A Voice and A Choice
“Tricia, this weekend we will be spending time with a ten-year-old boy whose mom died recently. What cues do you have for me for interacting with a heartbroken boy?
Our time together is probably meant to be a fun distraction, NOT a heart-to-heart conversation moment, but I am just curious what sort of support was meaningful to your boys by people who were outside of their immediate network?
I know not to ask “how he is REALLY”, but is fun and distraction a ministry in itself? Or is there more I can do?”
(I can’t tell you how much I love questions like these. If there is anything valuable about having walked through the Great Sadness, it is the expertise I get to bring to the table now. I love questions like these, because I know how to answer them.)
I have two pieces of advice, and I truly believe they are two safe and foolproof guidelines for loving anyone who is grieving – any age, at any stage.
Give them a Voice and a Choice.
First, let him feel how he feels, however that is.
People who have lost much can often feel like they are obligated to feel a certain way, and they don’t get choices anymore. Always try to give those choices back to them. Distraction and fun can indeed be a comfort, if he wants to be distracted and have fun. If he needs to feel something else, let him feel that. Let him choose how he feels, and give him space to feel it.
Second, give him a choice anytime you can, and listen to what he says.
I felt for so long like, “Well, I’m widowed now. I lost the person and the plans and the future I wanted. It’s been decided.” WIDOWED. I felt like that word was written in all caps, everywhere, on everything. So do you know what I really wanted? I wanted to make some decisions. I wanted people to let me decide something else. Anything else. Everything else. All the decisions that were left, I wanted them to be mine. Because the biggest decisions had been made.

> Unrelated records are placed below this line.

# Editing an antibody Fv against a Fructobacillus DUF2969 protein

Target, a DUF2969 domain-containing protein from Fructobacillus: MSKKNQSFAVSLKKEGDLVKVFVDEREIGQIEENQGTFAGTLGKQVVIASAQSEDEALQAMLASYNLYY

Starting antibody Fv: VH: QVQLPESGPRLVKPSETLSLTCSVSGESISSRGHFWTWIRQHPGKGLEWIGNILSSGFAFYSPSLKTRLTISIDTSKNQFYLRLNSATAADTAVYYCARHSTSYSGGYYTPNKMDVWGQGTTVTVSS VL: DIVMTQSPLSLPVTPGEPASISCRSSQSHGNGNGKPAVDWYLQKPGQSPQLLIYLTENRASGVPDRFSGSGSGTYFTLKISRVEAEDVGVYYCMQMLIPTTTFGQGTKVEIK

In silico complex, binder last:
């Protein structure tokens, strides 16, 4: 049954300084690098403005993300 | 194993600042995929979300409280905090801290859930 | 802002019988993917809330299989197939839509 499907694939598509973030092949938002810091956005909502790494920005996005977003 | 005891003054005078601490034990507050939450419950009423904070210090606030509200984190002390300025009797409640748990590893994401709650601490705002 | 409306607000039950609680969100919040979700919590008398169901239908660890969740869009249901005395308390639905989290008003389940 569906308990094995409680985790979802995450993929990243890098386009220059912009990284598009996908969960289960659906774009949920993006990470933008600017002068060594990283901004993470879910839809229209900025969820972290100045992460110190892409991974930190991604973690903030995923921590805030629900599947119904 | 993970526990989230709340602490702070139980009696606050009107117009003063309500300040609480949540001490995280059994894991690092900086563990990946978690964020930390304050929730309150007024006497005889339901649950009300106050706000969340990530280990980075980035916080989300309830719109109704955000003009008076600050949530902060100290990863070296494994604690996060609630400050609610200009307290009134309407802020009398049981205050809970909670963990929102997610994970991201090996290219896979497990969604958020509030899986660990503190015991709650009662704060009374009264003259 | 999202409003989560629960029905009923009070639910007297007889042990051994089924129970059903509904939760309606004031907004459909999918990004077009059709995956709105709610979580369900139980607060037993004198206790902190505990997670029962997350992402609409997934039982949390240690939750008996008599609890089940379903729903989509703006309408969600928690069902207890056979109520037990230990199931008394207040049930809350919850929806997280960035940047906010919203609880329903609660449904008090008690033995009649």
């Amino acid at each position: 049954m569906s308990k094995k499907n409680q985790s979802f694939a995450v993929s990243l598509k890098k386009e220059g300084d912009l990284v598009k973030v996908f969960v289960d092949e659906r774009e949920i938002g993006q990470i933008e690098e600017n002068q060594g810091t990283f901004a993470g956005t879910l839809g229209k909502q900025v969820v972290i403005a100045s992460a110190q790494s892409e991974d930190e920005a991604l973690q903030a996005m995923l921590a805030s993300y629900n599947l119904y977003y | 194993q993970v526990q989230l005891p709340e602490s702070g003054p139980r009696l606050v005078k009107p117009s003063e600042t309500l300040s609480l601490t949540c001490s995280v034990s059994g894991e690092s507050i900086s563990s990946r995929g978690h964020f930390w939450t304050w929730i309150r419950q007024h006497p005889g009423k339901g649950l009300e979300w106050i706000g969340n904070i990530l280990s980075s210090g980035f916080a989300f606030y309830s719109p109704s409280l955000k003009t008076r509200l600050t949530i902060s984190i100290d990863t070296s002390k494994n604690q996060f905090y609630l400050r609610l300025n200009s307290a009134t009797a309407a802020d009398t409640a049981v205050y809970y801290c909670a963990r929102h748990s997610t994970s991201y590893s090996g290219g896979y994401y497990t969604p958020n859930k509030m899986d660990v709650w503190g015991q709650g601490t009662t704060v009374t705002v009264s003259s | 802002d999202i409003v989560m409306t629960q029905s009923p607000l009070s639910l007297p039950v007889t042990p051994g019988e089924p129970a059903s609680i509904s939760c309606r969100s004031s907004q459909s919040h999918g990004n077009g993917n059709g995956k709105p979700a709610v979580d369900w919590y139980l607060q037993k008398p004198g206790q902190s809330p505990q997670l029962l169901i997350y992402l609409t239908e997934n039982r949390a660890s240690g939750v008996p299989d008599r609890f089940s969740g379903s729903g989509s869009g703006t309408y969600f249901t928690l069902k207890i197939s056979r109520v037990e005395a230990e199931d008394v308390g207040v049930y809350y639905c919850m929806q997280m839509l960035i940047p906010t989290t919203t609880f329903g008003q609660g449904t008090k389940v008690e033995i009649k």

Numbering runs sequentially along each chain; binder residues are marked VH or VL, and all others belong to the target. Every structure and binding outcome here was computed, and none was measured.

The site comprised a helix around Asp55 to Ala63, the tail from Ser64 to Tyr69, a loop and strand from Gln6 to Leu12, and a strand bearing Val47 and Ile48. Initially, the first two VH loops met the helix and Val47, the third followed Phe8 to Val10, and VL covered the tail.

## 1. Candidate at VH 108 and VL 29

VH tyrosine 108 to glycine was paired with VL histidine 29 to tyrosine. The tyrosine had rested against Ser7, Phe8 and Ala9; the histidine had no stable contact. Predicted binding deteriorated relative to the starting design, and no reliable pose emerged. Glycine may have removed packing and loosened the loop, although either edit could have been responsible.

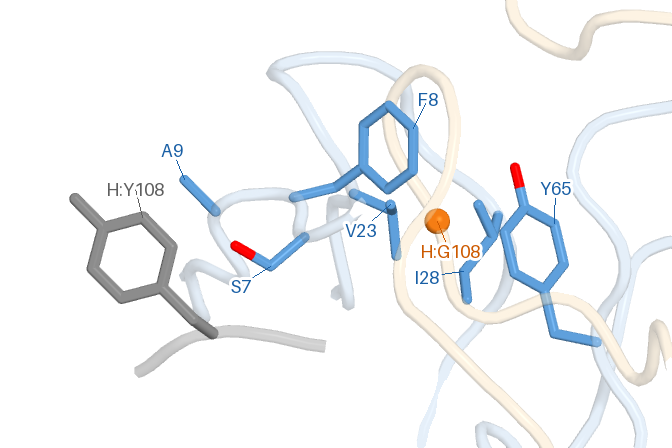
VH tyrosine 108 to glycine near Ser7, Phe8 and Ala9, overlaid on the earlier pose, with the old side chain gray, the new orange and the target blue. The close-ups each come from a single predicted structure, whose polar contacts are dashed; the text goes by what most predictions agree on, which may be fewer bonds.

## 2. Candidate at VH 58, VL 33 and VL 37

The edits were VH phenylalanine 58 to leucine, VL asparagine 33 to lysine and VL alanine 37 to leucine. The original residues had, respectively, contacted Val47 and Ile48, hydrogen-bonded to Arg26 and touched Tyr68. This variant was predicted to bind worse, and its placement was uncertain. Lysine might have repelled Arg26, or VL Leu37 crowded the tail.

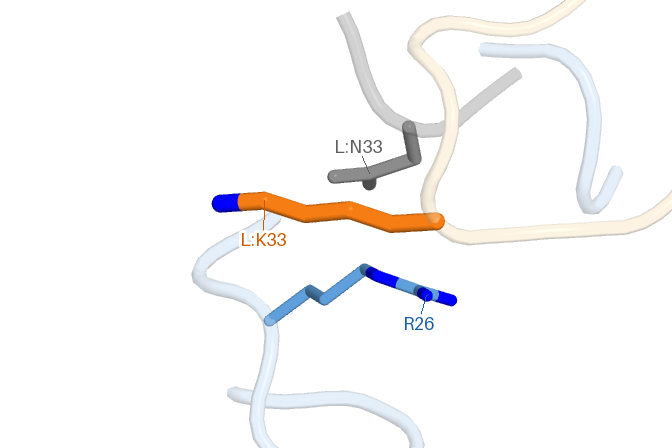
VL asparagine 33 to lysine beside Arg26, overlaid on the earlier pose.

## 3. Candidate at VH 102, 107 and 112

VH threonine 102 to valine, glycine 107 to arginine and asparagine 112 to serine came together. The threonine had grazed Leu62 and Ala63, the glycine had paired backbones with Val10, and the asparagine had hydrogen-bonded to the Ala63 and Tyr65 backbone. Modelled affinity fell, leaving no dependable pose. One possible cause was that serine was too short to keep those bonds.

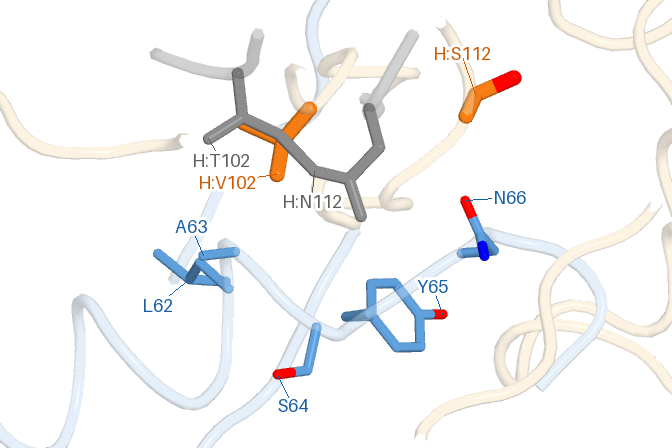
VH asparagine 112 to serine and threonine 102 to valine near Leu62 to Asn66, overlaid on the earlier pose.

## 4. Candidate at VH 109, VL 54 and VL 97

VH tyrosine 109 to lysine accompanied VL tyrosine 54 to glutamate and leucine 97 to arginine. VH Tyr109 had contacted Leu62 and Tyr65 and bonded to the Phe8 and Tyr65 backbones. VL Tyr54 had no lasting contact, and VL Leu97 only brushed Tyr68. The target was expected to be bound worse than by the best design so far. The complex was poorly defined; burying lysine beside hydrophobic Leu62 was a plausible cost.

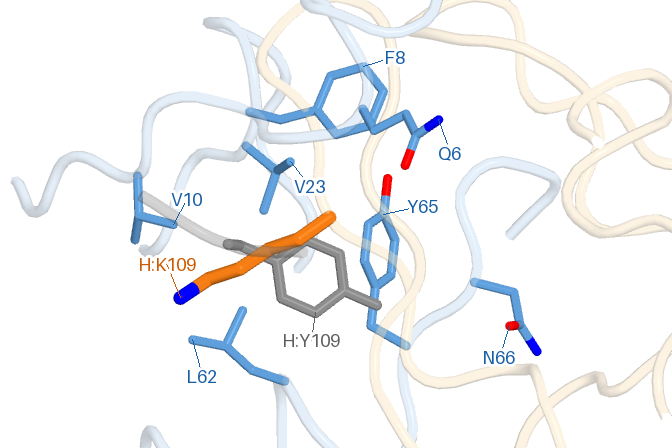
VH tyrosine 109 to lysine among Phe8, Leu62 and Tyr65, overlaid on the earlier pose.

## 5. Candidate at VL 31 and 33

Anytime I had a voice to make the decisions, I felt empowered. I felt like an ounce of my life had been given back to me.
Start by giving them a Voice and a Choice.
They’ll tell you what they need next.
Sally M. Chetwynd says:
When I was working on an emotionally tough section of my second novel, in which a 13-year-old boy has just lost his father in an industrial accident, I struggled with how to write it realistically. Finally I turned to one of my nephews, whose mother had died of cancer when he was nine, and asked him (20 years later) if he was willing to dredge up his feelings and share them with me. He was very pleased that I asked and sent me a long, long email. Although his experience and my fictional boy’s experience were different, the heart of my nephew’s pain and grief gave me the means by which to develop my character’s chaotic sense of loss, so it reads true.
Your post here, Tricia, shows me clearly that I took away the character’s choice but gave it back to him, and that asking my nephew to share his feelings gave him choice, too. I see even more clearly now, how for years he had struggled with frustrations of several kinds, all related to his mother’s death. I think my request of him helped to release some of that.
Thank you!
Claire Pisor says:
Without a doubt, this the best CONCRETE advice I’ve ever heard. Thank you.
And it will work for those who are in the throes of terminal illness too.?
maggierowe says:
A voice and a choice – I will remember that. Thanks Tricia.